Nice decompile with the enums... no idea what's with the array either; another hidden gem to at least be aware of.

This is alot like when autoboxing came out. New Java people thought int i and Integer ii were the same when used in different settings, not realizing that under the covers Integer.valueOf(i) and ii.intValue() are getting generated.

It's great if valueOf is returning a cached value (-127 to 128) but beyond that you are just object-creating all over the place.

Working on SJXP (xml parser layer that sits ontop of Pull Parser to make it like XPath, but super fast) I did some HPROF and found my use of path hashcode lookups in a Map<Integer, String> was generating millions of Objects.

So I moved to an Integer cache that holds the Integer object generated from the hashCode() and re-uses it as needed.

Ended up dropping the overhead (CPU and memory) of the library below everything in native XPP to where it adds almost no overhead.

Anyway -- thanks for diving deep with me on that, we have two new tricks up our sleeves ;)


I wonder why it doesn't just switch on the ordinal directly.

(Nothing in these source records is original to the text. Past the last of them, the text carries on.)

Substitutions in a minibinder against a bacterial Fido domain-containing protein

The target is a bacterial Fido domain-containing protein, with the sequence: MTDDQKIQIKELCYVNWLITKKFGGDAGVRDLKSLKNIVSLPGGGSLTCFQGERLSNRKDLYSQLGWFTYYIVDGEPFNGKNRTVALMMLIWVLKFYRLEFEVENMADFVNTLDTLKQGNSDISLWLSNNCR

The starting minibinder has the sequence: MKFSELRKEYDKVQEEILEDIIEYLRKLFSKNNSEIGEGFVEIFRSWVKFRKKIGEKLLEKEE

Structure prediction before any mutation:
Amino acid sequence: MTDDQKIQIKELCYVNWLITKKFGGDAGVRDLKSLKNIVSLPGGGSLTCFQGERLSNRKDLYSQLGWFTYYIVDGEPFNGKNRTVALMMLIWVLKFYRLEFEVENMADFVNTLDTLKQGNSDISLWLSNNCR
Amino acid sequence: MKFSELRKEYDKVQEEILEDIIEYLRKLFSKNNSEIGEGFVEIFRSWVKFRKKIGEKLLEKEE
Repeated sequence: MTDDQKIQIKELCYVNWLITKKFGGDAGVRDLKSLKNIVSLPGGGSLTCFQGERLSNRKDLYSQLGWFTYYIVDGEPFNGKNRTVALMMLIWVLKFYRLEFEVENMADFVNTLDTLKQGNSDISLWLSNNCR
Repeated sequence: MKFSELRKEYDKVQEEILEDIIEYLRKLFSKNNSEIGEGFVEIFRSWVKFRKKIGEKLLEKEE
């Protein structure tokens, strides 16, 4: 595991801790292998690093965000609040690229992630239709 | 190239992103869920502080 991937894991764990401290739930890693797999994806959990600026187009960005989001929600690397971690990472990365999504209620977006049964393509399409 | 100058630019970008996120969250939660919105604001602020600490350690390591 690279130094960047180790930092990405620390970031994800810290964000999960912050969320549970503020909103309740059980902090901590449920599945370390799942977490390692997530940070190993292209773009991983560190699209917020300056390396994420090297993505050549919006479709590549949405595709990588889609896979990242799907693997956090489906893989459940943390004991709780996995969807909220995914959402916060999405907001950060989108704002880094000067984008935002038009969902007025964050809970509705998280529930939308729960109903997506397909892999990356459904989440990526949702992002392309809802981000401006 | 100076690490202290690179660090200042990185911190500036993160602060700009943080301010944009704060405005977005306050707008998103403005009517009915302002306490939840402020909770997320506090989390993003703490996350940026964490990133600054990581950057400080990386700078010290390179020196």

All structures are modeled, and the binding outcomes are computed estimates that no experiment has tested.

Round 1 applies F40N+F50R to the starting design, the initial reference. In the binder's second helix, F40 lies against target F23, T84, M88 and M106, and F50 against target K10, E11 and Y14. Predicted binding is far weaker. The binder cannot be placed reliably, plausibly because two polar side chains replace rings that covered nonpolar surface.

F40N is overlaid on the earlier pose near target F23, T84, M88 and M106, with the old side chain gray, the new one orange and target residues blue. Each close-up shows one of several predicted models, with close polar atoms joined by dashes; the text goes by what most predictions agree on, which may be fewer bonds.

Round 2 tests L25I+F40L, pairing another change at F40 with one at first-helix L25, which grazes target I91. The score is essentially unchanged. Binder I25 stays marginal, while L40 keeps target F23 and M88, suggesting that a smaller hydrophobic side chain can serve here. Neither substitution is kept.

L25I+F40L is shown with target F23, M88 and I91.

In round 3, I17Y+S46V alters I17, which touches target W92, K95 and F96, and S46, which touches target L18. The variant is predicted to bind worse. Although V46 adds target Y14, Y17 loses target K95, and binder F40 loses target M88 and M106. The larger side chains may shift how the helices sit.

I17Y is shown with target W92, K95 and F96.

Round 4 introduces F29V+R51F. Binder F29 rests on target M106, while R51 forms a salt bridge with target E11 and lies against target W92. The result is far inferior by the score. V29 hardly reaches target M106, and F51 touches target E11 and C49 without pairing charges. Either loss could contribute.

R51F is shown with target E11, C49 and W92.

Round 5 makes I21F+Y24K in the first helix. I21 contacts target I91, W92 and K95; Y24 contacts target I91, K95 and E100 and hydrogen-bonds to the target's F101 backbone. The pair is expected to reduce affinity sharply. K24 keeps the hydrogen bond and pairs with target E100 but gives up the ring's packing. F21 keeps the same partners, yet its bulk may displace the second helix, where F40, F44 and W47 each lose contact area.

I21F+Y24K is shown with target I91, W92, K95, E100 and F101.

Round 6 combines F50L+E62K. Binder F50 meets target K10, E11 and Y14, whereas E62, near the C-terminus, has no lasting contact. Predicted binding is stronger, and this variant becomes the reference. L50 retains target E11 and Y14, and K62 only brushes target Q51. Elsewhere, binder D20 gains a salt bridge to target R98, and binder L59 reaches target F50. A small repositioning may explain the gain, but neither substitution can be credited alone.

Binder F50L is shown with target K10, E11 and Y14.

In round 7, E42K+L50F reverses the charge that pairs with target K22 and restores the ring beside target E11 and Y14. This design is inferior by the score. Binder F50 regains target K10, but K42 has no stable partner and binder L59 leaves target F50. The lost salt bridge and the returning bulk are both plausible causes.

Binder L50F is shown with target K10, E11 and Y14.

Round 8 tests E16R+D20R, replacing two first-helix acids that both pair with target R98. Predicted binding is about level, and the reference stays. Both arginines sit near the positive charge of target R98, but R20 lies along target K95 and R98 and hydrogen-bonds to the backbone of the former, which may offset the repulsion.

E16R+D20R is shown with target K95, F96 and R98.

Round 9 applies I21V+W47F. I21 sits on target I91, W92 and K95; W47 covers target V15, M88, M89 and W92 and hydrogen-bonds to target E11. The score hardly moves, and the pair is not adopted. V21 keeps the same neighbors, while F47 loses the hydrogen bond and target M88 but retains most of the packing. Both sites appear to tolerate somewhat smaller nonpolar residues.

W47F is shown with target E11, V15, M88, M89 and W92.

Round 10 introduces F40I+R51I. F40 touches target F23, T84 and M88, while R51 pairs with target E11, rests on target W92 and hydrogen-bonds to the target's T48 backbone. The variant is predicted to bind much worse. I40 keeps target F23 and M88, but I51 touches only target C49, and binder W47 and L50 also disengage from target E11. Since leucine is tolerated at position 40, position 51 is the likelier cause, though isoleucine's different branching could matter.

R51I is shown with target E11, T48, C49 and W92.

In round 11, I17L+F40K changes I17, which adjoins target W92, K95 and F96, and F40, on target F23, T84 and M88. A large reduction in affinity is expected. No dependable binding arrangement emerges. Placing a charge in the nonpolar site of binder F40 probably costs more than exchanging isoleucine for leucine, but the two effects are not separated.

I don't know how JVM bytecode works, or if it's even possible to assign discontiguous ordinal values, but in C compiled to x86 assembly language, a switch statement on (mostly-)contiguous values can be converted into a jump table. If there are large gaps in the switch values, either you have a lot of wasted space in the jump table, you have multiple jump tables, or you fall back to if/elseif/etc-style code.

It would make more sense to me to assign the contiguous integer values during the construction of the Enum, but maybe that doesn't work when Java 7 code tries to use an Enum compiled with Java 6 or earlier.


> I don't know how JVM bytecode works, or if it's even possible to assign discontiguous ordinal values

That was my first thought as well, but I double checked and the ordinal() method is final, so you're guaranteed not to get anything other than continuous values for your enums.

> in C compiled to x86 assembly language, a switch statement on (mostly-)contiguous values can be converted into a jump table

Ah, this is probably the intention. The JVM can probably optimize the switch. I just checked it, and when there are multiple switch statements in a class only using a few values in an enum, it tries to make them all sequential in the switch, that's why it uses the array. I guess it's just a mistake (or lazy coding) that it always makes the array size TheEnum.values().length rather than how many it's actually going to use.